What comes across is the huge disadvantage faced by the great heretic, first of all against the power of the Russian regime, after Stalin’s seizure of power, and secondly, against the vast political, cultural and assorted social influence of the Popular Front. Le Blanc gives us a few concise pages on Trotsky’s singular literary triumph, The History of the Russian Revolution, which (although he does not say so) stands with sometime communist W.E.B. Du Bois’ Black Reconstruction and sometime Trotskyist C.L.R. James’ Black Jacobins – all published within a few years of each other – as the greatest of the 20th-century Marxist historical texts. No one looked back at Russia so clearly, and of course, no future generation would have the same intimacy with the subject.

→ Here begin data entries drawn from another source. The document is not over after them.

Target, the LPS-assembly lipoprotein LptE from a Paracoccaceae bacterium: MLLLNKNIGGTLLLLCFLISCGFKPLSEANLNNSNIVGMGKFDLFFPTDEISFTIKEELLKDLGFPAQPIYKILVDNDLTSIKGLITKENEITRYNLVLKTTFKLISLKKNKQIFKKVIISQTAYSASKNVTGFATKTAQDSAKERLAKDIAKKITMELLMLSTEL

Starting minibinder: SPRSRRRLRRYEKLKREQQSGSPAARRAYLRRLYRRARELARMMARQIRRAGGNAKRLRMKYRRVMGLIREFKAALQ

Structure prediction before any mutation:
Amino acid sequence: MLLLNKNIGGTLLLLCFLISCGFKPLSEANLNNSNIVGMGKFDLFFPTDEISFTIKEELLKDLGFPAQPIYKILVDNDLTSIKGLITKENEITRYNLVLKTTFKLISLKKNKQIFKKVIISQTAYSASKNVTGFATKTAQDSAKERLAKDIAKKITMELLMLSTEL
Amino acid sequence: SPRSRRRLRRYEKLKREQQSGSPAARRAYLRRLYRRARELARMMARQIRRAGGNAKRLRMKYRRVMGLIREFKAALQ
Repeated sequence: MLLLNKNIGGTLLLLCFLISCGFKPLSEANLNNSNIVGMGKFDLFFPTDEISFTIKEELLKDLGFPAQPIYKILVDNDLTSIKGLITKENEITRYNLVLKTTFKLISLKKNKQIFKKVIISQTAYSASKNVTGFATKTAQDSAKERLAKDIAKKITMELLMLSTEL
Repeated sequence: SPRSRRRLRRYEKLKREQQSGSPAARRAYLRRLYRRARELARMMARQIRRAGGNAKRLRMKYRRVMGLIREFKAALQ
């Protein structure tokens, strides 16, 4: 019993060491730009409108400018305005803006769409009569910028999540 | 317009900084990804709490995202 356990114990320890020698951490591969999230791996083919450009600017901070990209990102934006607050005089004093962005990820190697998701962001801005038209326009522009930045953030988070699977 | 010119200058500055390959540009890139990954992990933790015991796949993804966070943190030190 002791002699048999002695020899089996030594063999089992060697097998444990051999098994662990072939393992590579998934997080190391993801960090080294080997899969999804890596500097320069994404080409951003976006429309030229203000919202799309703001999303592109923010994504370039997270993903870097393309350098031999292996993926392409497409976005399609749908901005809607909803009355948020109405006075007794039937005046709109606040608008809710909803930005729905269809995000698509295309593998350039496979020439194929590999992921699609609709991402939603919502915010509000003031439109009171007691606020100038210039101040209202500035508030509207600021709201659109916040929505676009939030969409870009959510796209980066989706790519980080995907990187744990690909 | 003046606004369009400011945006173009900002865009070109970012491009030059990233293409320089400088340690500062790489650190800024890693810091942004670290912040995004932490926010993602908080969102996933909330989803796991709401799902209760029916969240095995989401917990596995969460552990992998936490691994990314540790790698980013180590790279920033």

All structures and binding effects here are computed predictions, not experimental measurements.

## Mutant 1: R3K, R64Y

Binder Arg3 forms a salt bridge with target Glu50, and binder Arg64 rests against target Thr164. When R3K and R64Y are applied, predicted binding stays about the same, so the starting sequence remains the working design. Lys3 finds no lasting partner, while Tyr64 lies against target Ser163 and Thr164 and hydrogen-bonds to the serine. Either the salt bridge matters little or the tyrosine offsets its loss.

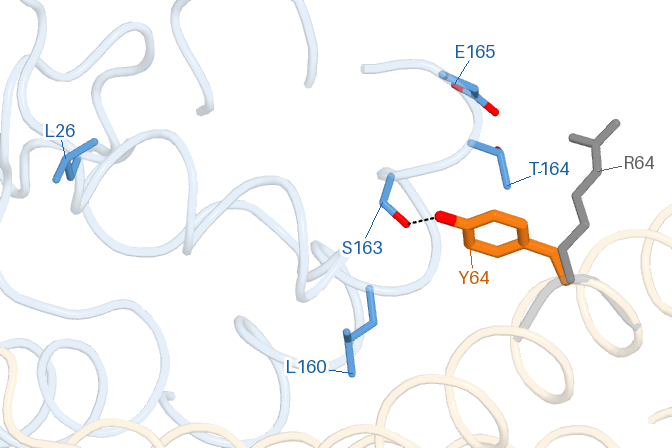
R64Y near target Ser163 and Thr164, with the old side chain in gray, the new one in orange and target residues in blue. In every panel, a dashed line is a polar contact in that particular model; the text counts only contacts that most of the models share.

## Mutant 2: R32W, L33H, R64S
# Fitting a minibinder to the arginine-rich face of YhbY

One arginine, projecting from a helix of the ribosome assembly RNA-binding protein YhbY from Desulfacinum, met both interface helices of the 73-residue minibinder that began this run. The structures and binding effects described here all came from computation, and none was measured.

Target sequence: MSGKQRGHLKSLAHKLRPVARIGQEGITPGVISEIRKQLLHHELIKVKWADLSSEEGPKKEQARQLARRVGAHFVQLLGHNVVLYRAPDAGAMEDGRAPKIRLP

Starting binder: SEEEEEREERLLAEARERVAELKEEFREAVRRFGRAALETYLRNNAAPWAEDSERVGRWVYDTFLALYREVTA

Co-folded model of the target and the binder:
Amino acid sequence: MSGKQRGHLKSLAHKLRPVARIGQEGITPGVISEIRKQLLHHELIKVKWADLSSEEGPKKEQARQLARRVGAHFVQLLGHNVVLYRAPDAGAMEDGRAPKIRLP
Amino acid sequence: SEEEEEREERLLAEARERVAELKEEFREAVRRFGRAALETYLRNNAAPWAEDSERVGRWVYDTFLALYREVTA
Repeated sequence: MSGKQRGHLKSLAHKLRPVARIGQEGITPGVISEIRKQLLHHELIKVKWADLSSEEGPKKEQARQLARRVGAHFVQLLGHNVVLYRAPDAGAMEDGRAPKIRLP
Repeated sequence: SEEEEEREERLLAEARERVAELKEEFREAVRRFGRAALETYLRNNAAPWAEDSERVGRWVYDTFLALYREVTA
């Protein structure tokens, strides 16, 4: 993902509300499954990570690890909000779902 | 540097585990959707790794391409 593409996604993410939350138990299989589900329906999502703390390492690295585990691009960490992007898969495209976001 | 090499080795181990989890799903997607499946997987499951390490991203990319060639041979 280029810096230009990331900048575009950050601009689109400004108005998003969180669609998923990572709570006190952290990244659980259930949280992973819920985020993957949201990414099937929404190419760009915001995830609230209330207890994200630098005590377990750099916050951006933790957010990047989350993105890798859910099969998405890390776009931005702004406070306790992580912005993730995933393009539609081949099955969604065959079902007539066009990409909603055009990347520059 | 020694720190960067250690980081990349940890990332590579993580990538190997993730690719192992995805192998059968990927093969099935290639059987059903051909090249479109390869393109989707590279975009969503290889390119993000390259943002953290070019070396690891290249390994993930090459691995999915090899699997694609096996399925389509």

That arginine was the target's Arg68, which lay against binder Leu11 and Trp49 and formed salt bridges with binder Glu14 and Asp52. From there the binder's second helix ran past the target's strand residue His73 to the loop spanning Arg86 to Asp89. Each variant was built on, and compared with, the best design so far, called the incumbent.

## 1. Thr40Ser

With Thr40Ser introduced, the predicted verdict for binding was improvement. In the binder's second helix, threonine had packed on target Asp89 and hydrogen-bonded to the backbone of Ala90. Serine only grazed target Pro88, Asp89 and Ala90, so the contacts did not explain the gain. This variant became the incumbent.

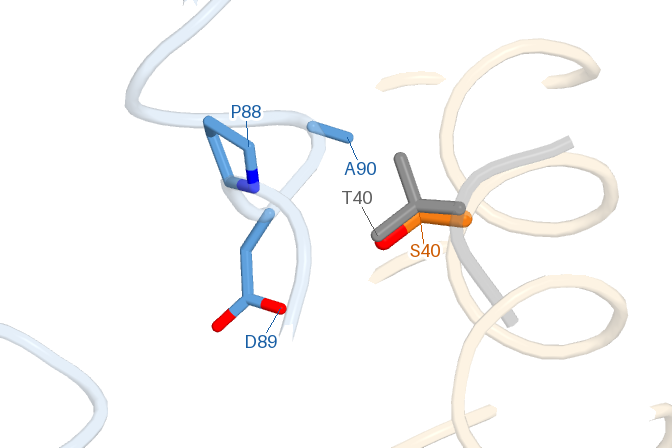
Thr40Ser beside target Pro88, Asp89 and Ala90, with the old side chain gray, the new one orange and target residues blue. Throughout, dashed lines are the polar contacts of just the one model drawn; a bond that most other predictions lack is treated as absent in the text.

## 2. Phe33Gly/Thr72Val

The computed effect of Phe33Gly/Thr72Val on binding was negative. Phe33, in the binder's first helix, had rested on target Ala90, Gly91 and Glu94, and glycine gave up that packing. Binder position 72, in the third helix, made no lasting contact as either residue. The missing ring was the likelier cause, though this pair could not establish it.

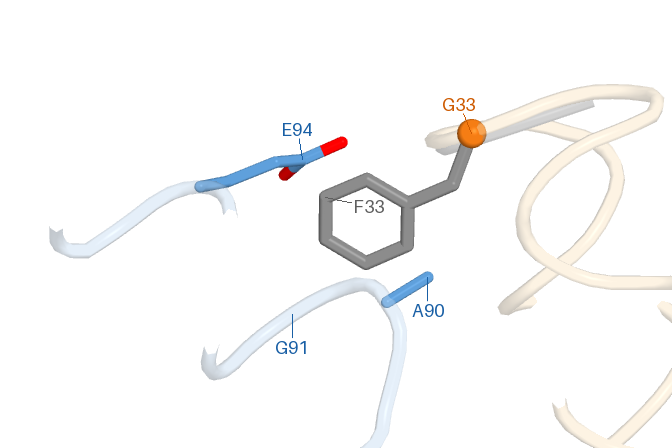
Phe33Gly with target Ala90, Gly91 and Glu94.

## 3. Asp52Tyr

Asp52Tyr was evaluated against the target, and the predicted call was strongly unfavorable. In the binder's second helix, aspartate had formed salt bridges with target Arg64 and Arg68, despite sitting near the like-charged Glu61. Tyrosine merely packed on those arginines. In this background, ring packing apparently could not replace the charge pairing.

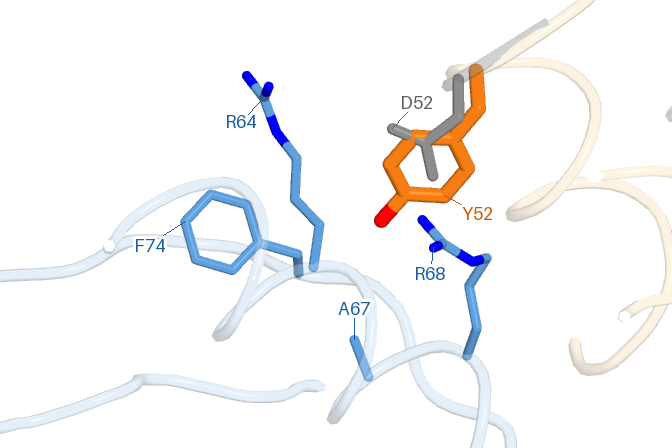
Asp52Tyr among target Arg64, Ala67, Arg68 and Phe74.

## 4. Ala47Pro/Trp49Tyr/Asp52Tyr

Trotsky’s insight was not so clear on the situations and radical prospects of his own present 1930s world, and still less lucid on the prospects of the largest Trotskyist movement in the world, the several hundred faithful in the United States. How to overcome the obvious disadvantages? Combat the lies of Stalinism (a literary task done best by Trotsky himself in relation to Russia specifically), and build the perfect Bolshevik Party everywhere – an impossible task that repeatedly fell back upon itself, and has continued to fall back upon itself since Trotsky’s death.
Thus the problem of Le Blanc’s task, to somehow redeem Trotskyism from sectarianism and obscurity. Working-class Communist regulars were to be won over through logic (they almost never were); intellectuals, appealed to on the basis of culture as well as proletarian visions. This second, more successful effort impelled hundreds of ardent US lower-middle-class (and mostly Jewish) youngsters into factories, where working conditions, political disappointments or personal opportunities (like the GI Bill) prompted the vast majority to leave, often sooner rather than later.
The less famous among them remained the lifetime radicals who greeted and aided the new generations of rebels. The more famous, distinctly former Trotskyists, wrote and argued their way into high literary positions in the 1950s and ’60s, and the most famous among them became renowned in the mainstream as defenders of the canon and defenders of universities against the supposed threats of antiwar protesters. Above all, they had become embittered anti-communists. Thus the difficulty of scholarship looking back, a historical saga arguably managed best by Alan Wald and a handful of others who successfully make the connections between Trotsky himself, the movements of his lifetime, and the personalities as well as the movements to come after.
Writing with zest, Le Blanc makes the most of his subject, and in a sense brings Trotsky himself from a rapidly receding past into the present. Only Rick Geary, in my estimation, has done better. To our surprise, Le Blanc says he wishes to emphasize “the aspects of unoriginality in Trotsky’s thought” (author’s italics), so as to insist that Trotsky placed himself fundamentally within the classic traditions of Marxism while seeking to adapt to an ever-changing reality. He suggests that Trotsky might be understood as anticipating the political effects of global capitalism. This strikes me as highly improbable, but to read the book whole is to see what the life and writings of Trotsky offer, and this is well done.